───── Data records

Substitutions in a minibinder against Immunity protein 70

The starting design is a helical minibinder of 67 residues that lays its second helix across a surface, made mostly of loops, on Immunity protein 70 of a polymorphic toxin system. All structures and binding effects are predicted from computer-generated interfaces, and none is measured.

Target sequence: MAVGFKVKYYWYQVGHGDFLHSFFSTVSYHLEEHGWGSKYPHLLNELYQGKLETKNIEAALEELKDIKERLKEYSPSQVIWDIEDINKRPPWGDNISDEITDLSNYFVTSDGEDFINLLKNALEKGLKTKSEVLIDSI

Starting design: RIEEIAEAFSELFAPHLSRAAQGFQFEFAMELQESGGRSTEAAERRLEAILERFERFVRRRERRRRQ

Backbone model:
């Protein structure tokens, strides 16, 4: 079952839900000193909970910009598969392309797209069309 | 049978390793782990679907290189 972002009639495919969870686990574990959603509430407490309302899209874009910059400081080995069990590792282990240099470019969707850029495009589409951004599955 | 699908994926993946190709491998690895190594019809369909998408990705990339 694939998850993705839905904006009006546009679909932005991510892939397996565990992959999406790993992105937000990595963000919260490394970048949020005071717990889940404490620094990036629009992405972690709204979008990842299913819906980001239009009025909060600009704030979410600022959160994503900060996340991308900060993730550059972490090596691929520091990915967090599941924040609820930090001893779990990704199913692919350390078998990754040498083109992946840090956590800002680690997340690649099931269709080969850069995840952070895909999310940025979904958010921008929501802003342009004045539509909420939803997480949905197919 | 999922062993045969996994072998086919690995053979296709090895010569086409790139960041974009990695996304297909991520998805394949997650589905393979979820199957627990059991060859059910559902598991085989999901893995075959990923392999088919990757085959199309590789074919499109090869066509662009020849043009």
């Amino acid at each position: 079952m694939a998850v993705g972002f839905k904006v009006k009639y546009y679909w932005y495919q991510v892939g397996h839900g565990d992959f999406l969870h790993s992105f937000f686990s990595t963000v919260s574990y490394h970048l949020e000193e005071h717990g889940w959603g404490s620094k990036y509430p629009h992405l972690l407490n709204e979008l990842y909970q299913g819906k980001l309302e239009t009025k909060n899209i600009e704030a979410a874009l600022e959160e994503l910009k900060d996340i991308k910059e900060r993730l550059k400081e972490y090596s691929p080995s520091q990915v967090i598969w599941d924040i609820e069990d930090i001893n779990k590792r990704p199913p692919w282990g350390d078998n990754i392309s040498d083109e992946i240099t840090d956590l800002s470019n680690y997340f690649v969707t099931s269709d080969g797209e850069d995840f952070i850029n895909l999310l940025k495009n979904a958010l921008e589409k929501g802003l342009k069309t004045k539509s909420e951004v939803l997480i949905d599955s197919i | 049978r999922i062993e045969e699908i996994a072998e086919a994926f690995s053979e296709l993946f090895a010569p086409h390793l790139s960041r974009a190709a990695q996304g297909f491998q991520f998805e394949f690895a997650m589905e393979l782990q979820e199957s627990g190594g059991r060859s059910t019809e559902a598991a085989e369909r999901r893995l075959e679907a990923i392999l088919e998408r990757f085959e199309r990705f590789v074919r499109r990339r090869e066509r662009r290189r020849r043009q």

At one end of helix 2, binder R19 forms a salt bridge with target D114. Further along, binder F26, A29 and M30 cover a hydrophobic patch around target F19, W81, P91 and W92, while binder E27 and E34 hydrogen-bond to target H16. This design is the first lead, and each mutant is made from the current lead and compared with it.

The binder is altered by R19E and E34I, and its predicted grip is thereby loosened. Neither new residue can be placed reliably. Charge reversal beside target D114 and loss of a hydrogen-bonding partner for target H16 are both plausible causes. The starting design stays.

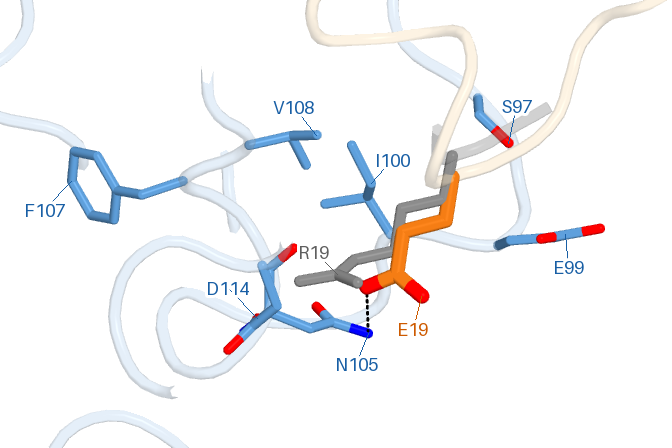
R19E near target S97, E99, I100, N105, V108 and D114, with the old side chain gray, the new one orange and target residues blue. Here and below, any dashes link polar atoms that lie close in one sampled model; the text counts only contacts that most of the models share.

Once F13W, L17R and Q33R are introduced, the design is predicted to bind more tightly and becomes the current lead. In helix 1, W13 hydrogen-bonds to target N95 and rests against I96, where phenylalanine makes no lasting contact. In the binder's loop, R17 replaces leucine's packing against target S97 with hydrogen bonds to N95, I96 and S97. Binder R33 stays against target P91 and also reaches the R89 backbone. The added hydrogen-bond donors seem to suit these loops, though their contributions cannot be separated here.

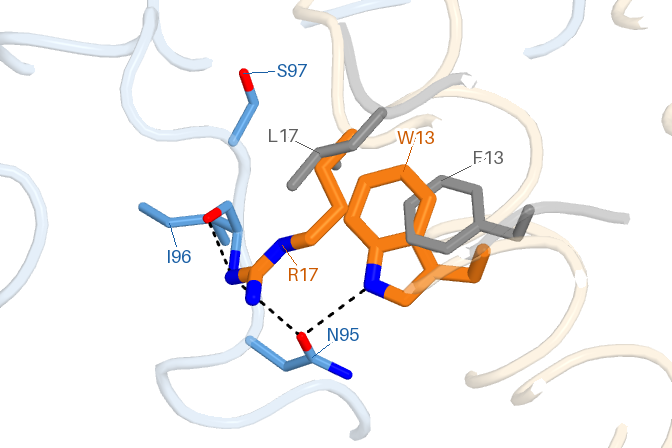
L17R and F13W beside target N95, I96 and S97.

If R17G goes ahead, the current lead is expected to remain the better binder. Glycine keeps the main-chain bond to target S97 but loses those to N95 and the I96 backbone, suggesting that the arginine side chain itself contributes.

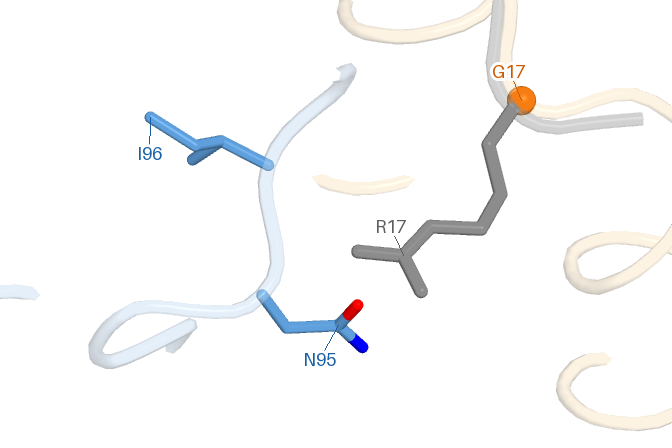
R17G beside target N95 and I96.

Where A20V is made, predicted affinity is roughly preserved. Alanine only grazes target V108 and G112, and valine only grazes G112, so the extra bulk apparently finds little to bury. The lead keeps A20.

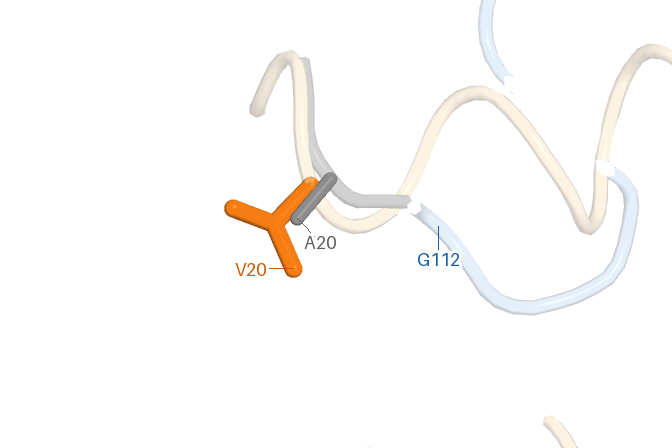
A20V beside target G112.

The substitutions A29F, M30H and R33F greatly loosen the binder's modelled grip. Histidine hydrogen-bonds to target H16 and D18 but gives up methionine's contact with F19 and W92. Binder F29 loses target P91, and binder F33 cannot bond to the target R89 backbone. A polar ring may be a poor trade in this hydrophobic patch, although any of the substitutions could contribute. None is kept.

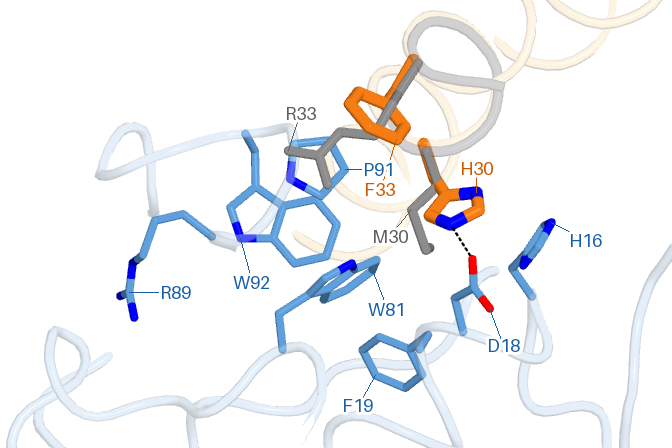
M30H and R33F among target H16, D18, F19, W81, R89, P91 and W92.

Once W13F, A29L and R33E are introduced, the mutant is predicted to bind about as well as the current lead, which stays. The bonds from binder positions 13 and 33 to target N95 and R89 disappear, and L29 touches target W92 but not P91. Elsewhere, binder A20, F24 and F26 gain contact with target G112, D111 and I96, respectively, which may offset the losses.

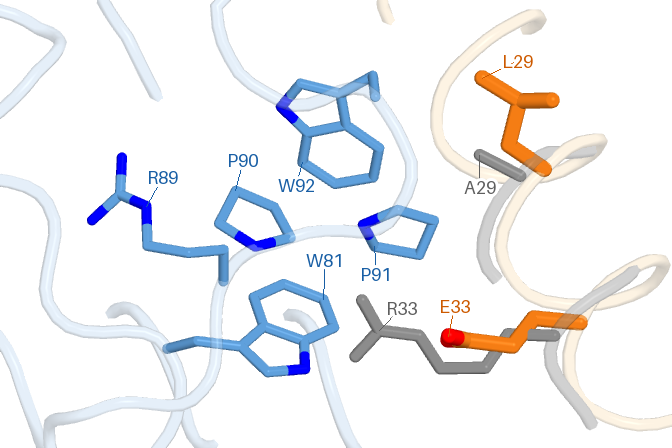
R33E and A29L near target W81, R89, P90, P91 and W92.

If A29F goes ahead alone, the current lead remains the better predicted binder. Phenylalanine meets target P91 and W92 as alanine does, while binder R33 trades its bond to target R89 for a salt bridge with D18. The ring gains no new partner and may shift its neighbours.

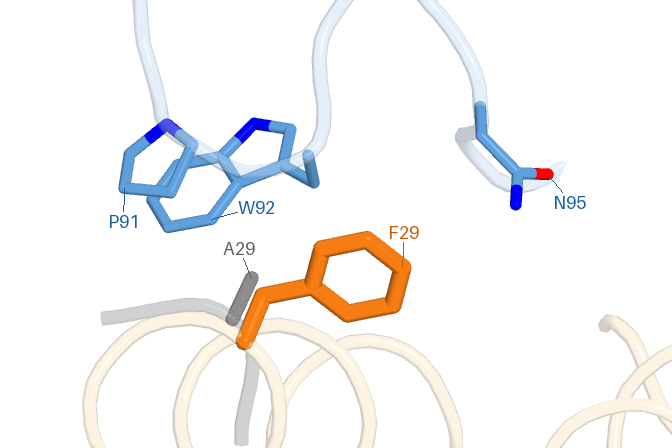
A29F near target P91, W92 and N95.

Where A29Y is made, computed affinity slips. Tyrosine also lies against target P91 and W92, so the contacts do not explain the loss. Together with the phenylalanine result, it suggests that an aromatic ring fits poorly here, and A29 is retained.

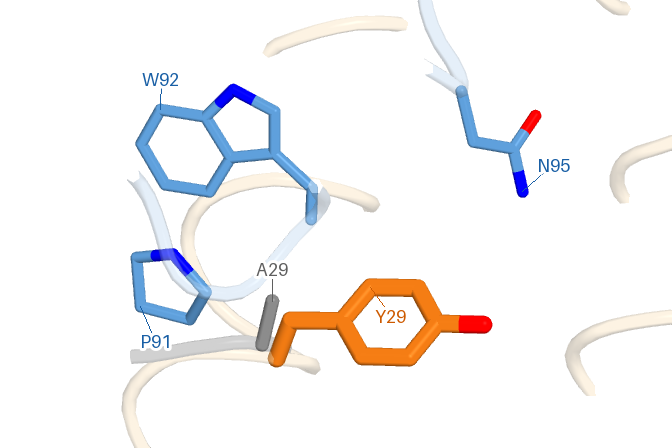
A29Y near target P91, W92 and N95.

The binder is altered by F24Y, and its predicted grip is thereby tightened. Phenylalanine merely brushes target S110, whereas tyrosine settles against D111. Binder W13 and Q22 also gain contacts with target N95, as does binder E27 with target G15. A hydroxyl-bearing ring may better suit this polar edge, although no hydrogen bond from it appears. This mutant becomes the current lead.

──────────

— About this task —
If a record holds a picture, leave the picture out and copy the rest exactly.

— Completed task —
Substitutions in a minibinder against Immunity protein 70

The starting design is a helical minibinder of 67 residues that lays its second helix across a surface, made mostly of loops, on Immunity protein 70 of a polymorphic toxin system. All structures and binding effects are predicted from computer-generated interfaces, and none is measured.

Target sequence: MAVGFKVKYYWYQVGHGDFLHSFFSTVSYHLEEHGWGSKYPHLLNELYQGKLETKNIEAALEELKDIKERLKEYSPSQVIWDIEDINKRPPWGDNISDEITDLSNYFVTSDGEDFINLLKNALEKGLKTKSEVLIDSI

Starting design: RIEEIAEAFSELFAPHLSRAAQGFQFEFAMELQESGGRSTEAAERRLEAILERFERFVRRRERRRRQ

Backbone model:
């Protein structure tokens, strides 16, 4: 079952839900000193909970910009598969392309797209069309 | 049978390793782990679907290189 972002009639495919969870686990574990959603509430407490309302899209874009910059400081080995069990590792282990240099470019969707850029495009589409951004599955 | 699908994926993946190709491998690895190594019809369909998408990705990339 694939998850993705839905904006009006546009679909932005991510892939397996565990992959999406790993992105937000990595963000919260490394970048949020005071717990889940404490620094990036629009992405972690709204979008990842299913819906980001239009009025909060600009704030979410600022959160994503900060996340991308900060993730550059972490090596691929520091990915967090599941924040609820930090001893779990990704199913692919350390078998990754040498083109992946840090956590800002680690997340690649099931269709080969850069995840952070895909999310940025979904958010921008929501802003342009004045539509909420939803997480949905197919 | 999922062993045969996994072998086919690995053979296709090895010569086409790139960041974009990695996304297909991520998805394949997650589905393979979820199957627990059991060859059910559902598991085989999901893995075959990923392999088919990757085959199309590789074919499109090869066509662009020849043009």
């Amino acid at each position: 079952m694939a998850v993705g972002f839905k904006v009006k009639y546009y679909w932005y495919q991510v892939g397996h839900g565990d992959f999406l969870h790993s992105f937000f686990s990595t963000v919260s574990y490394h970048l949020e000193e005071h717990g889940w959603g404490s620094k990036y509430p629009h992405l972690l407490n709204e979008l990842y909970q299913g819906k980001l309302e239009t009025k909060n899209i600009e704030a979410a874009l600022e959160e994503l910009k900060d996340i991308k910059e900060r993730l550059k400081e972490y090596s691929p080995s520091q990915v967090i598969w599941d924040i609820e069990d930090i001893n779990k590792r990704p199913p692919w282990g350390d078998n990754i392309s040498d083109e992946i240099t840090d956590l800002s470019n680690y997340f690649v969707t099931s269709d080969g797209e850069d995840f952070i850029n895909l999310l940025k495009n979904a958010l921008e589409k929501g802003l342009k069309t004045k539509s909420e951004v939803l997480i949905d599955s197919i | 049978r999922i062993e045969e699908i996994a072998e086919a994926f690995s053979e296709l993946f090895a010569p086409h390793l790139s960041r974009a190709a990695q996304g297909f491998q991520f998805e394949f690895a997650m589905e393979l782990q979820e199957s627990g190594g059991r060859s059910t019809e559902a598991a085989e369909r999901r893995l075959e679907a990923i392999l088919e998408r990757f085959e199309r990705f590789v074919r499109r990339r090869e066509r662009r290189r020849r043009q």

At one end of helix 2, binder R19 forms a salt bridge with target D114. Further along, binder F26, A29 and M30 cover a hydrophobic patch around target F19, W81, P91 and W92, while binder E27 and E34 hydrogen-bond to target H16. This design is the first lead, and each mutant is made from the current lead and compared with it.

The binder is altered by R19E and E34I, and its predicted grip is thereby loosened. Neither new residue can be placed reliably. Charge reversal beside target D114 and loss of a hydrogen-bonding partner for target H16 are both plausible causes. The starting design stays.

R19E near target S97, E99, I100, N105, V108 and D114, with the old side chain gray, the new one orange and target residues blue. Here and below, any dashes link polar atoms that lie close in one sampled model; the text counts only contacts that most of the models share.

Once F13W, L17R and Q33R are introduced, the design is predicted to bind more tightly and becomes the current lead. In helix 1, W13 hydrogen-bonds to target N95 and rests against I96, where phenylalanine makes no lasting contact. In the binder's loop, R17 replaces leucine's packing against target S97 with hydrogen bonds to N95, I96 and S97. Binder R33 stays against target P91 and also reaches the R89 backbone. The added hydrogen-bond donors seem to suit these loops, though their contributions cannot be separated here.

L17R and F13W beside target N95, I96 and S97.

If R17G goes ahead, the current lead is expected to remain the better binder. Glycine keeps the main-chain bond to target S97 but loses those to N95 and the I96 backbone, suggesting that the arginine side chain itself contributes.

R17G beside target N95 and I96.

Where A20V is made, predicted affinity is roughly preserved. Alanine only grazes target V108 and G112, and valine only grazes G112, so the extra bulk apparently finds little to bury. The lead keeps A20.

A20V beside target G112.

The substitutions A29F, M30H and R33F greatly loosen the binder's modelled grip. Histidine hydrogen-bonds to target H16 and D18 but gives up methionine's contact with F19 and W92. Binder F29 loses target P91, and binder F33 cannot bond to the target R89 backbone. A polar ring may be a poor trade in this hydrophobic patch, although any of the substitutions could contribute. None is kept.

M30H and R33F among target H16, D18, F19, W81, R89, P91 and W92.

Once W13F, A29L and R33E are introduced, the mutant is predicted to bind about as well as the current lead, which stays. The bonds from binder positions 13 and 33 to target N95 and R89 disappear, and L29 touches target W92 but not P91. Elsewhere, binder A20, F24 and F26 gain contact with target G112, D111 and I96, respectively, which may offset the losses.

R33E and A29L near target W81, R89, P90, P91 and W92.

If A29F goes ahead alone, the current lead remains the better predicted binder. Phenylalanine meets target P91 and W92 as alanine does, while binder R33 trades its bond to target R89 for a salt bridge with D18. The ring gains no new partner and may shift its neighbours.

A29F near target P91, W92 and N95.

Where A29Y is made, computed affinity slips. Tyrosine also lies against target P91 and W92, so the contacts do not explain the loss. Together with the phenylalanine result, it suggests that an aromatic ring fits poorly here, and A29 is retained.

A29Y near target P91, W92 and N95.

The binder is altered by F24Y, and its predicted grip is thereby tightened. Phenylalanine merely brushes target S110, whereas tyrosine settles against D111. Binder W13 and Q22 also gain contacts with target N95, as does binder E27 with target G15. A hydroxyl-bearing ring may better suit this polar edge, although no hydrogen bond from it appears. This mutant becomes the current lead.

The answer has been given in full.